Activity: Could you restate all of the records below exactly, with the pictures left out?

Data provided:

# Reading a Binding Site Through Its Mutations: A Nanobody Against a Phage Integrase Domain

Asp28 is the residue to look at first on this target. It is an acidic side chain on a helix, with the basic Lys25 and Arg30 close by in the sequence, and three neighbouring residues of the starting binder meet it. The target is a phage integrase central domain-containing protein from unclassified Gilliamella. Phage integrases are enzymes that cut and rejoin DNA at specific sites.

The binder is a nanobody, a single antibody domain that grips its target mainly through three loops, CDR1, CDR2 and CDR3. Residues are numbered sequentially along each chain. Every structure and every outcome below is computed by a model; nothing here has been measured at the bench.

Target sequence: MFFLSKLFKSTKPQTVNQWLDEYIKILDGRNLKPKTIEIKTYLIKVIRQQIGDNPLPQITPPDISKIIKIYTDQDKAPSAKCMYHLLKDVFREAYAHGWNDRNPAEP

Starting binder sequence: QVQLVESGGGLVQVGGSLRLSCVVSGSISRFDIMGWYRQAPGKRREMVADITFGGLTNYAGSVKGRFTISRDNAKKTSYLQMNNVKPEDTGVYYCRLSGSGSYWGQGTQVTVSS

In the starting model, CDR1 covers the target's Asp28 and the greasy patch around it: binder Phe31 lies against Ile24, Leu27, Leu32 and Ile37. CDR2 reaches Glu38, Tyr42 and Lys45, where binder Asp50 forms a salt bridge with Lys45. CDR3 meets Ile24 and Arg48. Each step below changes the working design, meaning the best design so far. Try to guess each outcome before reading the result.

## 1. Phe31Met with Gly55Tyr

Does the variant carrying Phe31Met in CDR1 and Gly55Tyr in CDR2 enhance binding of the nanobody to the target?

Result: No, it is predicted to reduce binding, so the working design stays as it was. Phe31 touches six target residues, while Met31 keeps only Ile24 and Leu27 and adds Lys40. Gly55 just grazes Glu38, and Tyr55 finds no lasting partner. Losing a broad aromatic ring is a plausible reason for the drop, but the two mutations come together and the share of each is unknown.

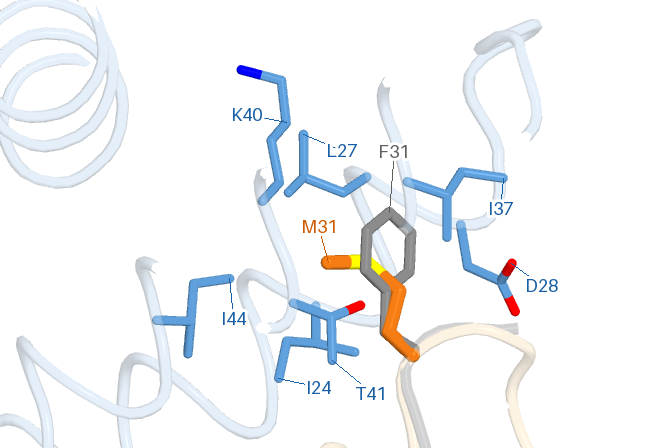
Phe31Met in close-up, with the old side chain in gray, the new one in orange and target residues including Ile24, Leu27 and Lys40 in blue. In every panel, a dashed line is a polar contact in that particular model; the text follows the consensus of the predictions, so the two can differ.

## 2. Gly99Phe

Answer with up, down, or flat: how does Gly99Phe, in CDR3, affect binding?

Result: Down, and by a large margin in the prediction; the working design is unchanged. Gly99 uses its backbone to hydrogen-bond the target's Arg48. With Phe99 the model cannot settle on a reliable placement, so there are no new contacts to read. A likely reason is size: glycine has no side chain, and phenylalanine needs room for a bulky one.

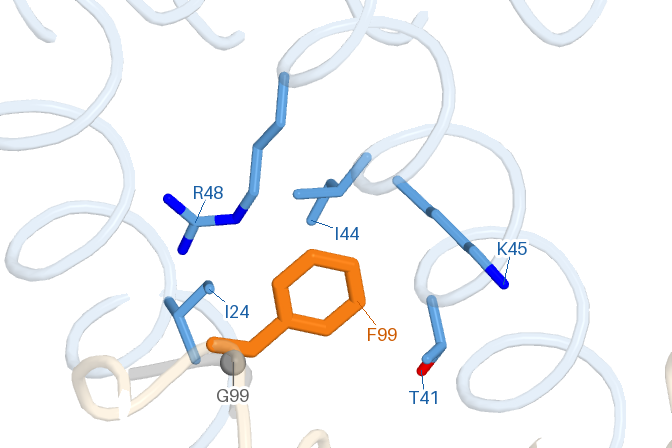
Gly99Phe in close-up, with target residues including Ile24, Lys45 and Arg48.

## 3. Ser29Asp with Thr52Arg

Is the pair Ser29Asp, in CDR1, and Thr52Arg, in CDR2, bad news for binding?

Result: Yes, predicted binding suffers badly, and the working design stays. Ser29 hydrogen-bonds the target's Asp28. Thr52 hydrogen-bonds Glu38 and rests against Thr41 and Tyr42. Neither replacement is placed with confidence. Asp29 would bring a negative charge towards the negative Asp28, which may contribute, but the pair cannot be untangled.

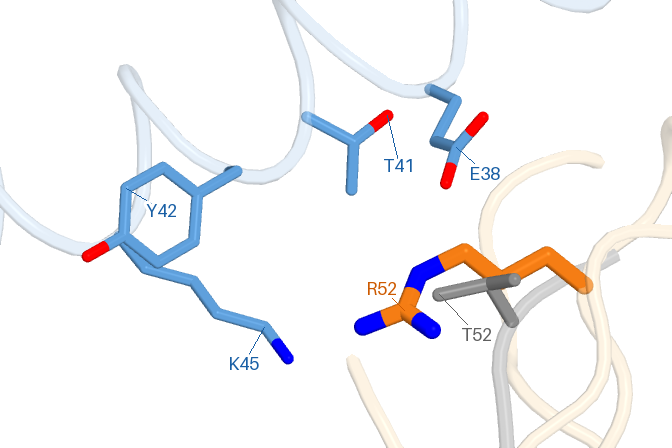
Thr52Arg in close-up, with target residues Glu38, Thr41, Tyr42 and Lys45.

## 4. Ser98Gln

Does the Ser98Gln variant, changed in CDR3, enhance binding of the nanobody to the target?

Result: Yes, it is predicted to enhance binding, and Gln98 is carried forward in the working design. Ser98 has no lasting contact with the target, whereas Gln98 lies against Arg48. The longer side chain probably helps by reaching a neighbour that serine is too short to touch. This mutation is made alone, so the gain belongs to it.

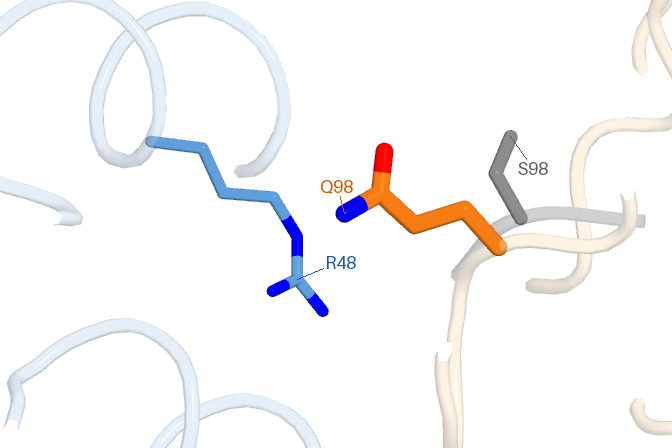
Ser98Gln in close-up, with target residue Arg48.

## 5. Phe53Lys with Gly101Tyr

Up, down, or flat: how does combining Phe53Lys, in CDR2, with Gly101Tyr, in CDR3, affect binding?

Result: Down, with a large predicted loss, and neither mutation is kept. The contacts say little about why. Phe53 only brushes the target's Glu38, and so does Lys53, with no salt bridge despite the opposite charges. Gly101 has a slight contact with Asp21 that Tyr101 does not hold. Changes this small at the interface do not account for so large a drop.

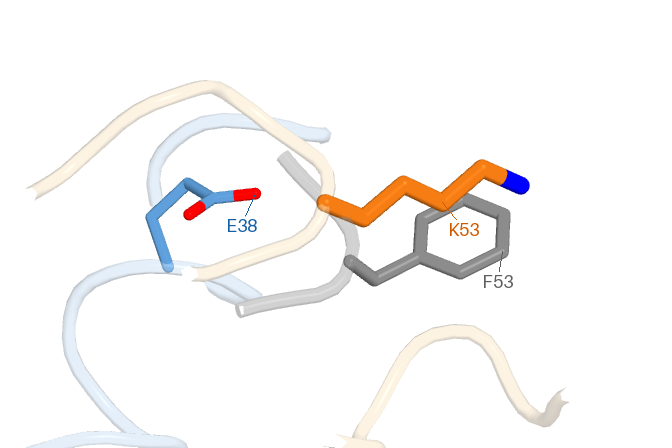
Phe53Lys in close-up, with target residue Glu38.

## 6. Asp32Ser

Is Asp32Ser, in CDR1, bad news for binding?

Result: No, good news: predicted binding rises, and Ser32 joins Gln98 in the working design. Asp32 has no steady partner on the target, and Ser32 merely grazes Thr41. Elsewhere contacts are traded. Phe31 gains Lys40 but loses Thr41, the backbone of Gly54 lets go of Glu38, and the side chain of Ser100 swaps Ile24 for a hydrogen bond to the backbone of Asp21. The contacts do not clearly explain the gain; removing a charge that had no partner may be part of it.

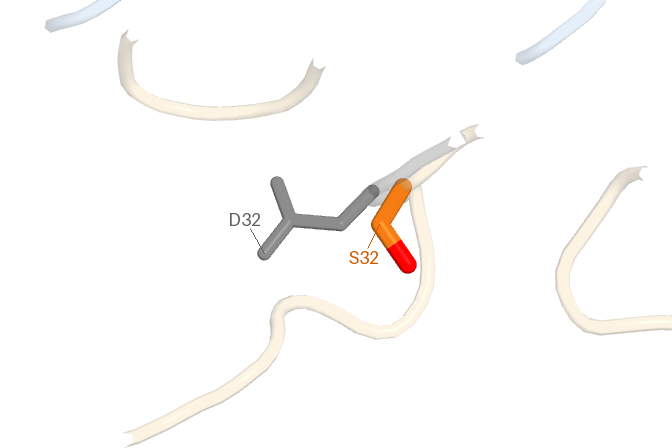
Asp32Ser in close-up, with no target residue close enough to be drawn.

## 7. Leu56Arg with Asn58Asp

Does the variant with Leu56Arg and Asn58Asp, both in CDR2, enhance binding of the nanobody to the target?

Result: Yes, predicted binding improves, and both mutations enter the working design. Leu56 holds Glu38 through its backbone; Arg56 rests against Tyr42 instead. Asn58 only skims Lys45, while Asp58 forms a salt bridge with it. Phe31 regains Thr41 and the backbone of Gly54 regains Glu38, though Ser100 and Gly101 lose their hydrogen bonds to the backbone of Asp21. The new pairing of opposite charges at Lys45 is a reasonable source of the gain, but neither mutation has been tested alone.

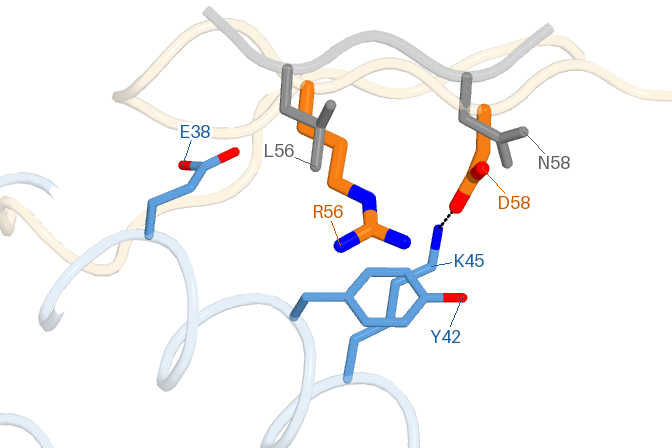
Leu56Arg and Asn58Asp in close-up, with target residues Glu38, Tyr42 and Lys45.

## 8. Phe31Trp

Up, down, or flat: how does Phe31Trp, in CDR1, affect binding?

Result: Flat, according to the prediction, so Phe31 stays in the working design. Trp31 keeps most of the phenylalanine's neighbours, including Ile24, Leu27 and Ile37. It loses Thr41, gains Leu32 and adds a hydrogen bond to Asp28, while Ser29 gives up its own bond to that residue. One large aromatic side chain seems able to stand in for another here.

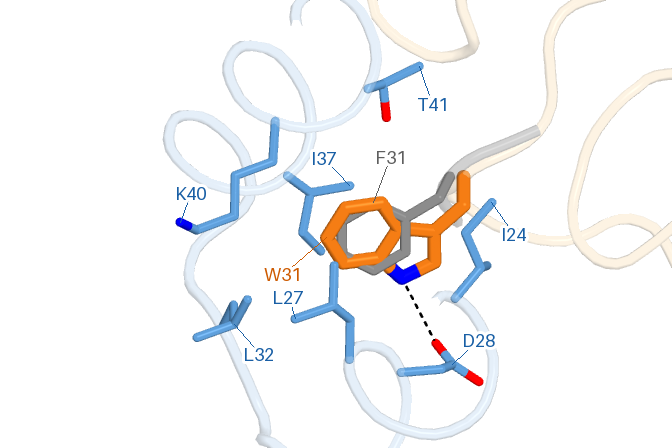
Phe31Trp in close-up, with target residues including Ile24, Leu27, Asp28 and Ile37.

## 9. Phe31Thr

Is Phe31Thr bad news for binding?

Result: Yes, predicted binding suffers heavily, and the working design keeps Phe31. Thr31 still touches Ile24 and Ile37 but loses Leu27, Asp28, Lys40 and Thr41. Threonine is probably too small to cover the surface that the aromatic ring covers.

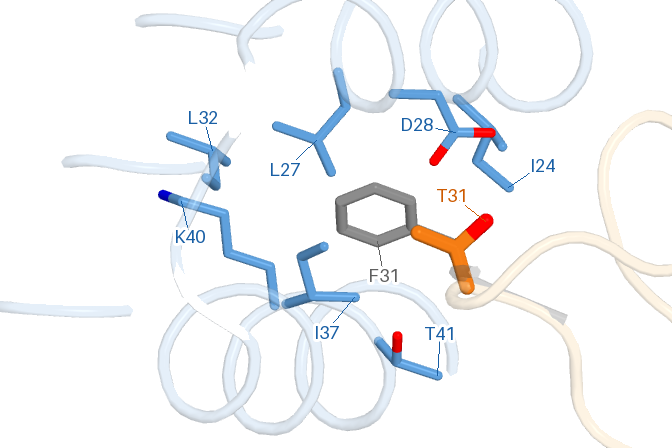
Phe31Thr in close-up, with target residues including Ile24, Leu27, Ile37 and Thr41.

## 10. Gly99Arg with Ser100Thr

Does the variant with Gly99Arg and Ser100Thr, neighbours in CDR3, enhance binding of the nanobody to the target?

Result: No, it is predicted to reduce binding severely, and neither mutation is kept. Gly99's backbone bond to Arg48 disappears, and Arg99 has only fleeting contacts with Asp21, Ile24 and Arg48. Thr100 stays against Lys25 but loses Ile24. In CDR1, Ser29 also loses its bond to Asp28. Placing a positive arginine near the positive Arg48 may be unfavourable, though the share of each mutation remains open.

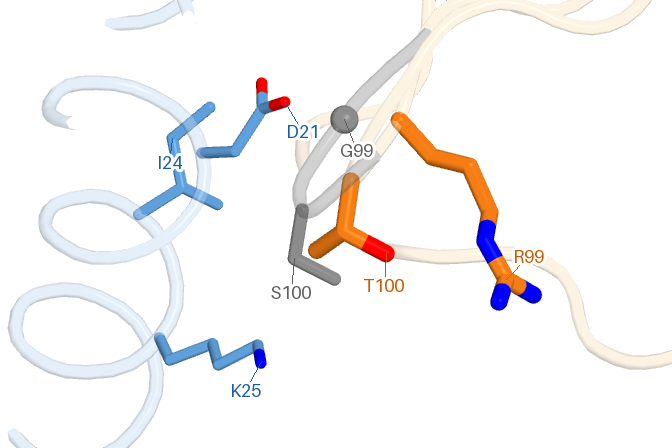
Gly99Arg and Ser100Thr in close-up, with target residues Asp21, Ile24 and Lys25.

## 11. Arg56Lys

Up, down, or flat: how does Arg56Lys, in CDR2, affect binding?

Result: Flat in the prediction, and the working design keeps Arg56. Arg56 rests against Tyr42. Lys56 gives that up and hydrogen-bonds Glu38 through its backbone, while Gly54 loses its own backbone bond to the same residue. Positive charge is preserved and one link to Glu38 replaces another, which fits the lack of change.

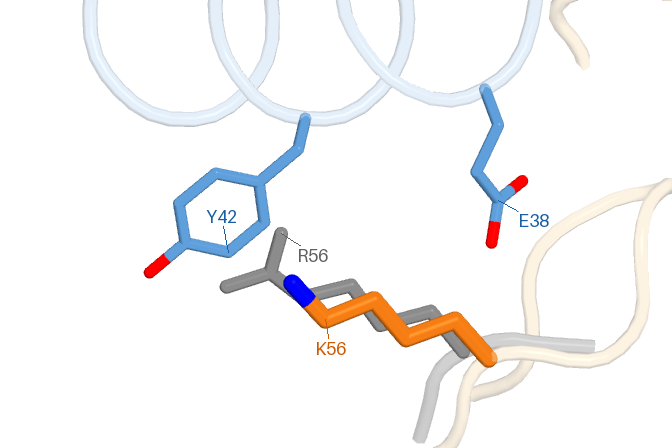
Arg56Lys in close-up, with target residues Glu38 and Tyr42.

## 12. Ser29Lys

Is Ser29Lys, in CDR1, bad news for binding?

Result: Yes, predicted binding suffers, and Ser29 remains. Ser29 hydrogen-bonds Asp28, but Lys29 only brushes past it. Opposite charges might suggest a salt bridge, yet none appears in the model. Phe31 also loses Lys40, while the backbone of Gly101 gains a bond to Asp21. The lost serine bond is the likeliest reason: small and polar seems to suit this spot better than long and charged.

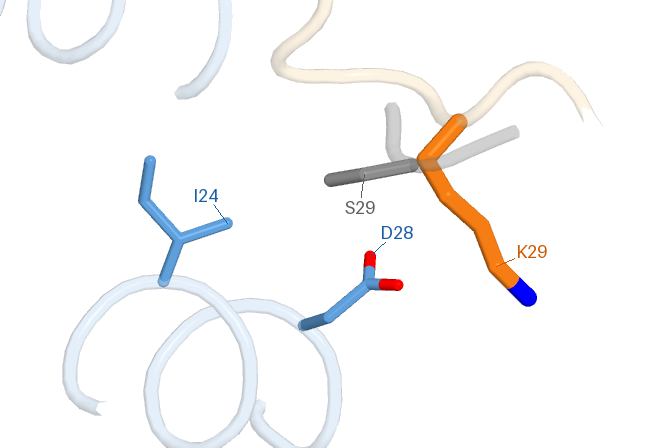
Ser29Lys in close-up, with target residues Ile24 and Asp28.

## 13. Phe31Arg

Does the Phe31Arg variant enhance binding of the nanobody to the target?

Your response:
# Reading a Binding Site Through Its Mutations: A Nanobody Against a Phage Integrase Domain

Asp28 is the residue to look at first on this target. It is an acidic side chain on a helix, with the basic Lys25 and Arg30 close by in the sequence, and three neighbouring residues of the starting binder meet it. The target is a phage integrase central domain-containing protein from unclassified Gilliamella. Phage integrases are enzymes that cut and rejoin DNA at specific sites.

The binder is a nanobody, a single antibody domain that grips its target mainly through three loops, CDR1, CDR2 and CDR3. Residues are numbered sequentially along each chain. Every structure and every outcome below is computed by a model; nothing here has been measured at the bench.

Target sequence: MFFLSKLFKSTKPQTVNQWLDEYIKILDGRNLKPKTIEIKTYLIKVIRQQIGDNPLPQITPPDISKIIKIYTDQDKAPSAKCMYHLLKDVFREAYAHGWNDRNPAEP

Starting binder sequence: QVQLVESGGGLVQVGGSLRLSCVVSGSISRFDIMGWYRQAPGKRREMVADITFGGLTNYAGSVKGRFTISRDNAKKTSYLQMNNVKPEDTGVYYCRLSGSGSYWGQGTQVTVSS

In the starting model, CDR1 covers the target's Asp28 and the greasy patch around it: binder Phe31 lies against Ile24, Leu27, Leu32 and Ile37. CDR2 reaches Glu38, Tyr42 and Lys45, where binder Asp50 forms a salt bridge with Lys45. CDR3 meets Ile24 and Arg48. Each step below changes the working design, meaning the best design so far. Try to guess each outcome before reading the result.

## 1. Phe31Met with Gly55Tyr

Does the variant carrying Phe31Met in CDR1 and Gly55Tyr in CDR2 enhance binding of the nanobody to the target?

Result: No, it is predicted to reduce binding, so the working design stays as it was. Phe31 touches six target residues, while Met31 keeps only Ile24 and Leu27 and adds Lys40. Gly55 just grazes Glu38, and Tyr55 finds no lasting partner. Losing a broad aromatic ring is a plausible reason for the drop, but the two mutations come together and the share of each is unknown.

Phe31Met in close-up, with the old side chain in gray, the new one in orange and target residues including Ile24, Leu27 and Lys40 in blue. In every panel, a dashed line is a polar contact in that particular model; the text follows the consensus of the predictions, so the two can differ.

## 2. Gly99Phe

Answer with up, down, or flat: how does Gly99Phe, in CDR3, affect binding?

Result: Down, and by a large margin in the prediction; the working design is unchanged. Gly99 uses its backbone to hydrogen-bond the target's Arg48. With Phe99 the model cannot settle on a reliable placement, so there are no new contacts to read. A likely reason is size: glycine has no side chain, and phenylalanine needs room for a bulky one.

Gly99Phe in close-up, with target residues including Ile24, Lys45 and Arg48.

## 3. Ser29Asp with Thr52Arg

Is the pair Ser29Asp, in CDR1, and Thr52Arg, in CDR2, bad news for binding?

Result: Yes, predicted binding suffers badly, and the working design stays. Ser29 hydrogen-bonds the target's Asp28. Thr52 hydrogen-bonds Glu38 and rests against Thr41 and Tyr42. Neither replacement is placed with confidence. Asp29 would bring a negative charge towards the negative Asp28, which may contribute, but the pair cannot be untangled.

Thr52Arg in close-up, with target residues Glu38, Thr41, Tyr42 and Lys45.

## 4. Ser98Gln

Does the Ser98Gln variant, changed in CDR3, enhance binding of the nanobody to the target?

Result: Yes, it is predicted to enhance binding, and Gln98 is carried forward in the working design. Ser98 has no lasting contact with the target, whereas Gln98 lies against Arg48. The longer side chain probably helps by reaching a neighbour that serine is too short to touch. This mutation is made alone, so the gain belongs to it.

Ser98Gln in close-up, with target residue Arg48.

## 5. Phe53Lys with Gly101Tyr

Up, down, or flat: how does combining Phe53Lys, in CDR2, with Gly101Tyr, in CDR3, affect binding?

Result: Down, with a large predicted loss, and neither mutation is kept. The contacts say little about why. Phe53 only brushes the target's Glu38, and so does Lys53, with no salt bridge despite the opposite charges. Gly101 has a slight contact with Asp21 that Tyr101 does not hold. Changes this small at the interface do not account for so large a drop.

Phe53Lys in close-up, with target residue Glu38.

## 6. Asp32Ser

Is Asp32Ser, in CDR1, bad news for binding?

Result: No, good news: predicted binding rises, and Ser32 joins Gln98 in the working design. Asp32 has no steady partner on the target, and Ser32 merely grazes Thr41. Elsewhere contacts are traded. Phe31 gains Lys40 but loses Thr41, the backbone of Gly54 lets go of Glu38, and the side chain of Ser100 swaps Ile24 for a hydrogen bond to the backbone of Asp21. The contacts do not clearly explain the gain; removing a charge that had no partner may be part of it.

Asp32Ser in close-up, with no target residue close enough to be drawn.

## 7. Leu56Arg with Asn58Asp

Does the variant with Leu56Arg and Asn58Asp, both in CDR2, enhance binding of the nanobody to the target?

Result: Yes, predicted binding improves, and both mutations enter the working design. Leu56 holds Glu38 through its backbone; Arg56 rests against Tyr42 instead. Asn58 only skims Lys45, while Asp58 forms a salt bridge with it. Phe31 regains Thr41 and the backbone of Gly54 regains Glu38, though Ser100 and Gly101 lose their hydrogen bonds to the backbone of Asp21. The new pairing of opposite charges at Lys45 is a reasonable source of the gain, but neither mutation has been tested alone.

Leu56Arg and Asn58Asp in close-up, with target residues Glu38, Tyr42 and Lys45.

## 8. Phe31Trp

Up, down, or flat: how does Phe31Trp, in CDR1, affect binding?

Result: Flat, according to the prediction, so Phe31 stays in the working design. Trp31 keeps most of the phenylalanine's neighbours, including Ile24, Leu27 and Ile37. It loses Thr41, gains Leu32 and adds a hydrogen bond to Asp28, while Ser29 gives up its own bond to that residue. One large aromatic side chain seems able to stand in for another here.

Phe31Trp in close-up, with target residues including Ile24, Leu27, Asp28 and Ile37.

## 9. Phe31Thr

Is Phe31Thr bad news for binding?

Result: Yes, predicted binding suffers heavily, and the working design keeps Phe31. Thr31 still touches Ile24 and Ile37 but loses Leu27, Asp28, Lys40 and Thr41. Threonine is probably too small to cover the surface that the aromatic ring covers.

Phe31Thr in close-up, with target residues including Ile24, Leu27, Ile37 and Thr41.

## 10. Gly99Arg with Ser100Thr

Does the variant with Gly99Arg and Ser100Thr, neighbours in CDR3, enhance binding of the nanobody to the target?

Result: No, it is predicted to reduce binding severely, and neither mutation is kept. Gly99's backbone bond to Arg48 disappears, and Arg99 has only fleeting contacts with Asp21, Ile24 and Arg48. Thr100 stays against Lys25 but loses Ile24. In CDR1, Ser29 also loses its bond to Asp28. Placing a positive arginine near the positive Arg48 may be unfavourable, though the share of each mutation remains open.

Gly99Arg and Ser100Thr in close-up, with target residues Asp21, Ile24 and Lys25.

## 11. Arg56Lys

Up, down, or flat: how does Arg56Lys, in CDR2, affect binding?

Result: Flat in the prediction, and the working design keeps Arg56. Arg56 rests against Tyr42. Lys56 gives that up and hydrogen-bonds Glu38 through its backbone, while Gly54 loses its own backbone bond to the same residue. Positive charge is preserved and one link to Glu38 replaces another, which fits the lack of change.

Arg56Lys in close-up, with target residues Glu38 and Tyr42.

## 12. Ser29Lys

Is Ser29Lys, in CDR1, bad news for binding?

Result: Yes, predicted binding suffers, and Ser29 remains. Ser29 hydrogen-bonds Asp28, but Lys29 only brushes past it. Opposite charges might suggest a salt bridge, yet none appears in the model. Phe31 also loses Lys40, while the backbone of Gly101 gains a bond to Asp21. The lost serine bond is the likeliest reason: small and polar seems to suit this spot better than long and charged.

Ser29Lys in close-up, with target residues Ile24 and Asp28.

## 13. Phe31Arg

Does the Phe31Arg variant enhance binding of the nanobody to the target?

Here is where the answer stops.